Corporate moves into digital payments, including Facebook with its diem stablecoin, have accelerated since the pandemic, as have contactless card transactions, and central banks are falling behind Big Tech at a time when questions are even being asked about the future of cash in some countries.
"The time has passed for central banks to get going," said Benoit Coeure, a former European Central Bank official who now heads the BIS Innovation Hub.
"We should roll up our sleeves and accelerate our work on the nitty-gritty of CBDC (digital currency) design. CBDCs will take years to be rolled out, while stablecoins and cryptoassets are already here. This makes it even more urgent to start," Coeure told a conference.
Unlike a stablecoin - whose price is pegged to a largely unregulated cryptocurrency, fiat money or assets like exchange-traded commodities - a CBDC is a digital version of existing notes and coins.

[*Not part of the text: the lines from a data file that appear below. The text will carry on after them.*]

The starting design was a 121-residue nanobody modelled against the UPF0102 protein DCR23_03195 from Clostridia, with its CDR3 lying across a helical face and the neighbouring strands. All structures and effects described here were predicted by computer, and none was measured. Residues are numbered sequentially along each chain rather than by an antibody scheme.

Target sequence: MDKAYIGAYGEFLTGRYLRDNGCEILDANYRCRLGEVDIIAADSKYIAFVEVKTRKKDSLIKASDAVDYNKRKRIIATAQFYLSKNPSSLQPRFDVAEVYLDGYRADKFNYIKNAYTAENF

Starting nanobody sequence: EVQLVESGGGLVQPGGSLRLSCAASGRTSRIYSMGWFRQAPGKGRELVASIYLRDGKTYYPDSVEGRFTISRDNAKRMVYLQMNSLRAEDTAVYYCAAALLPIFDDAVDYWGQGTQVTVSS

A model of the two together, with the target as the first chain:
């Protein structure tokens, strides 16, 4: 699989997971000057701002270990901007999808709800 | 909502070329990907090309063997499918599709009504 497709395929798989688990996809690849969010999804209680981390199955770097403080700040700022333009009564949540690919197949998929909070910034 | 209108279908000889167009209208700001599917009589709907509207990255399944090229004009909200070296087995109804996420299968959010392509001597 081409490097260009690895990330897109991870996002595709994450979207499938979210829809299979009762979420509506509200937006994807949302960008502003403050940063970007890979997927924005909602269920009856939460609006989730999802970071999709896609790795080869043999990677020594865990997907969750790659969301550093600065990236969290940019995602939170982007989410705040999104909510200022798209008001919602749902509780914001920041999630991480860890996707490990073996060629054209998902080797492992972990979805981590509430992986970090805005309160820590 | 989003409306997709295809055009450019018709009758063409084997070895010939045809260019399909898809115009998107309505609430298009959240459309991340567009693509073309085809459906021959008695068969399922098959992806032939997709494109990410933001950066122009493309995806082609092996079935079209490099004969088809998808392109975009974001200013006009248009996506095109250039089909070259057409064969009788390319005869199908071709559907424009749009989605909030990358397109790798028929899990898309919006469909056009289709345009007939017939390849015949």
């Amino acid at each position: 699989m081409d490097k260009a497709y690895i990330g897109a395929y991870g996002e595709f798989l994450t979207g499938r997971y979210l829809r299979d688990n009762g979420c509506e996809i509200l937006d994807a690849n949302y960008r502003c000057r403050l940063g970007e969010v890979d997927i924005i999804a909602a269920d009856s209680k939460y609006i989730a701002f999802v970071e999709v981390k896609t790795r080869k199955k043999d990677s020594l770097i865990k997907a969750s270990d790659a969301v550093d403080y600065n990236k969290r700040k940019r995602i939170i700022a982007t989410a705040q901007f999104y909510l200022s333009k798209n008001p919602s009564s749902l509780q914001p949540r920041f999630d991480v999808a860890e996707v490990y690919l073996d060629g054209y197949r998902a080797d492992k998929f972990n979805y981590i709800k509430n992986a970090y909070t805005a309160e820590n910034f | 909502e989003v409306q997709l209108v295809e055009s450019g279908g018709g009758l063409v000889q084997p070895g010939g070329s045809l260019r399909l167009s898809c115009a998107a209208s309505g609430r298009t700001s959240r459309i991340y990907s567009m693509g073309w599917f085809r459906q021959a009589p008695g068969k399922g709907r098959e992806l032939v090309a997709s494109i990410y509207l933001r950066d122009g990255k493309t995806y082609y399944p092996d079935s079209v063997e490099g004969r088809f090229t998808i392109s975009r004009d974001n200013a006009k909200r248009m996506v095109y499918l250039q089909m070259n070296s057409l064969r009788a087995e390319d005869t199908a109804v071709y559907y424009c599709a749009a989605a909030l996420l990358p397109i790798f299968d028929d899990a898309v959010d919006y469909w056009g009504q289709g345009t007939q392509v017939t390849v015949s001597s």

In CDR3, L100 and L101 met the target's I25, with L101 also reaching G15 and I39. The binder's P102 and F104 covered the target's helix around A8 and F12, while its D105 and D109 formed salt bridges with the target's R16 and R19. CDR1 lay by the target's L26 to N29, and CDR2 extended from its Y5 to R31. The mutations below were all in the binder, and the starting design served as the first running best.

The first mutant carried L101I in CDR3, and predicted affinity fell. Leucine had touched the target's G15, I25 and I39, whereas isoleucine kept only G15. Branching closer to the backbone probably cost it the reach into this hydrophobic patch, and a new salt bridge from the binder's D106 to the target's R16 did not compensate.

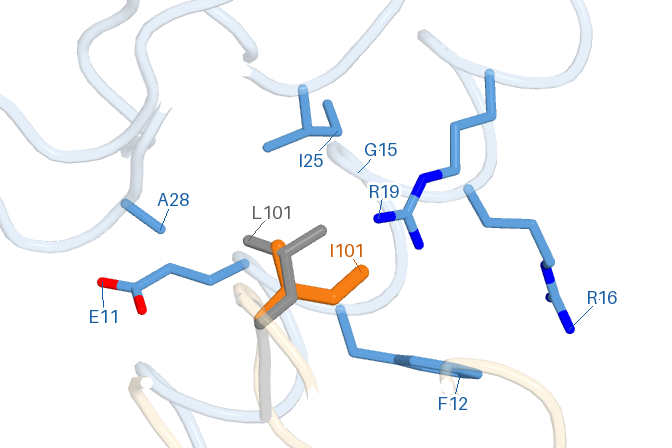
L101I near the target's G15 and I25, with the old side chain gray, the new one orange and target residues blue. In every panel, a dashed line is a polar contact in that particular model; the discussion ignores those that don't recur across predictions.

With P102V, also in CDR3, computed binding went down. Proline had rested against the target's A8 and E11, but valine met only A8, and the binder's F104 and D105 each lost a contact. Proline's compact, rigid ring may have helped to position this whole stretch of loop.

Central banks in Europe, Britain, the United States have been considering establishing CBDCs, though only the People's Bank of China has taken concrete steps by launching trials.
Coeure said the European Union was uniquely placed to face the future in that field by building on its fast, open payment system and on strong guarantees provided by its data protection rules.
In July, a European Central Bank report gave the go ahead for the design and possible launch of a digital version of the euro, a project that Coeure said could take five years.
"A CBDC's goal is ultimately to preserve the best elements of our current systems while still allowing a safe space for tomorrow's innovation," he said.
"To do so, central banks have to act while the current system is still in place – and to act now."